How to tell the difference between irritable bowel syndrome and pelvic inflammatory disease?

How to tell the difference between irritable bowel syndrome and pelvic inflammatory disease?

The difference between irritable bowel syndrome and pelvic inflammatory disease can be determined through symptoms, physical examinations and specific medical tests. Irritable bowel syndrome is mainly manifested by abdominal pain, diarrhea or constipation, and the symptoms are significantly related to defecation; while pelvic inflammatory disease is mostly manifested by persistent pain in the lower abdomen, which may be accompanied by fever, abnormal vaginal discharge and other symptoms. When the symptoms of the two overlap, it is necessary to see a doctor and undergo relevant examinations to confirm the diagnosis.

Irritable bowel syndrome is a disease associated with intestinal dysfunction. The cause of the disease is not yet fully understood, but it may be related to an imbalance of intestinal flora, mental stress or eating habits. Its main feature is intermittent abdominal pain, which is relieved after defecation, often accompanied by diarrhea or constipation symptoms. Some patients also experience abdominal distension and a feeling of incomplete defecation. Generally, the disease does not cause fever, inflammation or abnormal blood indicators. In contrast, pelvic inflammatory disease is usually caused by bacterial infection and is an inflammatory disease of the female internal reproductive organs. Typical symptoms include persistent lower abdominal pain, fever, increased vaginal discharge and even odor. In severe cases, it may cause fallopian tube and ovarian lesions, which have long-term effects on reproductive function. During clinical diagnosis, doctors often use specific detection methods such as abdominal compression, pelvic B-ultrasound or vaginal discharge examination to distinguish between the two diseases.
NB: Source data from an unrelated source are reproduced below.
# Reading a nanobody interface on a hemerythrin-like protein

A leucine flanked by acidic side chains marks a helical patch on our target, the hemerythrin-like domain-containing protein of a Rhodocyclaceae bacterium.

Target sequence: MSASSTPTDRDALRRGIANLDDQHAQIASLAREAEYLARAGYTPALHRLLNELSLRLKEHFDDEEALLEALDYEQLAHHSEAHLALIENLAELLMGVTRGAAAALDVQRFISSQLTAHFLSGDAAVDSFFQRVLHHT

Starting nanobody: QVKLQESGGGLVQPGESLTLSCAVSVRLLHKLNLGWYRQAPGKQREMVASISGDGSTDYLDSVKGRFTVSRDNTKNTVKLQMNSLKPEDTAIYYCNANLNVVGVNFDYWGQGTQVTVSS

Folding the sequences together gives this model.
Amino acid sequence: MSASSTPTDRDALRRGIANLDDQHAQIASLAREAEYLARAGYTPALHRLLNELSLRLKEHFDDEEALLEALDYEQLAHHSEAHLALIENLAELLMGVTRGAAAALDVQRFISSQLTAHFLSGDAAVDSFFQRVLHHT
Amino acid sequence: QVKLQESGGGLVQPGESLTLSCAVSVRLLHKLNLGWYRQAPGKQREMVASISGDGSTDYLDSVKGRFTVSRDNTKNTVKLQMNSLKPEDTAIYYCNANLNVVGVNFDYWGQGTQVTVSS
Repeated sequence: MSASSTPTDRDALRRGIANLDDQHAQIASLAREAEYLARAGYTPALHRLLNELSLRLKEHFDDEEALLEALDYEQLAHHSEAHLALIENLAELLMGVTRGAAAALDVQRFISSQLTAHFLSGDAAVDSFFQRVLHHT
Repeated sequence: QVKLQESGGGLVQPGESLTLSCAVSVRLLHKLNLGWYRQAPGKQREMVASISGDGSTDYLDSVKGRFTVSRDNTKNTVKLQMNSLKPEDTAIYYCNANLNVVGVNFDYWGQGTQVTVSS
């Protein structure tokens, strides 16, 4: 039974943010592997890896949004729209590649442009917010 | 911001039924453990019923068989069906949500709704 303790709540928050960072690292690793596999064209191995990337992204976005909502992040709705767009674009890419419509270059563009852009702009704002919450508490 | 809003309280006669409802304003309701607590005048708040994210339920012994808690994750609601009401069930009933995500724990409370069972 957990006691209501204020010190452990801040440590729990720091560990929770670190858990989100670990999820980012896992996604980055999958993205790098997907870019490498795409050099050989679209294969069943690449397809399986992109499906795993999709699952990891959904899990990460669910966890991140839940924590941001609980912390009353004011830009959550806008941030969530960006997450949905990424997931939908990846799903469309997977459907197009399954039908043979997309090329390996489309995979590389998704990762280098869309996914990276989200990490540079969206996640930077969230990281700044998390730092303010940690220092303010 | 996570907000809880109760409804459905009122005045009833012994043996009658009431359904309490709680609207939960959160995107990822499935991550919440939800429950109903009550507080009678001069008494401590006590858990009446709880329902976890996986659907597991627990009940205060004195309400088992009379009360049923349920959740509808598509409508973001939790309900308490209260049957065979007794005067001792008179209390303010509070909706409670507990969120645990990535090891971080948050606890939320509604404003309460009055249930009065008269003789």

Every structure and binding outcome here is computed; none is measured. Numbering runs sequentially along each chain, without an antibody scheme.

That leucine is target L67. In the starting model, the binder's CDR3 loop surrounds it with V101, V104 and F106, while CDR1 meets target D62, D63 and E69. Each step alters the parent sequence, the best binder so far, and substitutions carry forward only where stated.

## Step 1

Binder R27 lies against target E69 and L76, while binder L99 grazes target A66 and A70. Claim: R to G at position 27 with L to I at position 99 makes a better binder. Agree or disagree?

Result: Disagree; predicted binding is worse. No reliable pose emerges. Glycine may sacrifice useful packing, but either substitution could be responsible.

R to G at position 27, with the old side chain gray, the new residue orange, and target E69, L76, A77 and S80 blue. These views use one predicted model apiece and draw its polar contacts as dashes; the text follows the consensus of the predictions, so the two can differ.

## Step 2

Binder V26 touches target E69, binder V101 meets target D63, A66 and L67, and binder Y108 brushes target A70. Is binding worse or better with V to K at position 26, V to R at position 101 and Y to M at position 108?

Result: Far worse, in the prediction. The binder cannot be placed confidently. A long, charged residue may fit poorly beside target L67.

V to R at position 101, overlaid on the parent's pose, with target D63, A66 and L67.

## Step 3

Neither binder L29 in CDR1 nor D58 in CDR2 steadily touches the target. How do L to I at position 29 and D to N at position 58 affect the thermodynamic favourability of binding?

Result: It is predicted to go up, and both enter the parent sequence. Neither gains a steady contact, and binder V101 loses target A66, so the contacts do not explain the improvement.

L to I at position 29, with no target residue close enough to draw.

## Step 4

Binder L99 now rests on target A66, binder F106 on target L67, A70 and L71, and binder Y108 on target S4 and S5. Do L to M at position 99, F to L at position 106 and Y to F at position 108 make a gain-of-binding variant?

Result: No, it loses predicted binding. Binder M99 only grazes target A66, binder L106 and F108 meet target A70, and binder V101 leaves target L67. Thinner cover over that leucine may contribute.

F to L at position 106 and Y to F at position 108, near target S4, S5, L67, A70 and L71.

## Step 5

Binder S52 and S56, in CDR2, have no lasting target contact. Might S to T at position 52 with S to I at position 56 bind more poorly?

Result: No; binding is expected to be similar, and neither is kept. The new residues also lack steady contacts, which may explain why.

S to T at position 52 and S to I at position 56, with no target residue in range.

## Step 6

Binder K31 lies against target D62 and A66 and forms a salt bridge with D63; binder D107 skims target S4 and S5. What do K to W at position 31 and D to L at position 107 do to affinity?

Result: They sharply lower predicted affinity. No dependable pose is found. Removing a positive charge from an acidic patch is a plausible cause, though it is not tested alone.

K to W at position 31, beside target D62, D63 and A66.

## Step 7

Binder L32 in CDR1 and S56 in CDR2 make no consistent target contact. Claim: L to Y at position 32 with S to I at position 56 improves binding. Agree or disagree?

Irritable bowel syndrome is a disease associated with intestinal dysfunction. The cause of the disease is not yet fully understood, but it may be related to an imbalance of intestinal flora, mental stress or eating habits. Its main feature is intermittent abdominal pain, which is relieved after defecation, often accompanied by diarrhea or constipation symptoms. Some patients also experience abdominal distension and a feeling of incomplete defecation. Generally, the disease does not cause fever, inflammation or abnormal blood indicators. In contrast, pelvic inflammatory disease is usually caused by bacterial infection and is an inflammatory disease of the female internal reproductive organs. Typical symptoms include persistent lower abdominal pain, fever, increased vaginal discharge and even odor. In severe cases, it may cause fallopian tube and ovarian lesions, which have long-term effects on reproductive function. During clinical diagnosis, doctors often use specific detection methods such as abdominal compression, pelvic B-ultrasound or vaginal discharge examination to distinguish between the two diseases.

If you suspect you have any of the above diseases, you should go to a regular hospital for diagnosis and treatment in time to clarify the cause. For irritable bowel syndrome, drugs that relax the intestines, such as trimebutine, or probiotics are often used to regulate intestinal health. It is also recommended to adjust your diet and avoid spicy, raw, cold and irritating foods. For pelvic inflammatory disease, mild infections can be treated with antibacterial drugs (such as cephalosporins, metronidazole, etc.), and severe cases may require hospitalization for intravenous medication or surgical drainage. Maintaining personal hygiene, paying attention to sexual health, and regular gynecological examinations are particularly important for preventing pelvic inflammatory disease. If the symptoms are obvious or difficult to distinguish, you should see a doctor for a more detailed examination and professional judgment.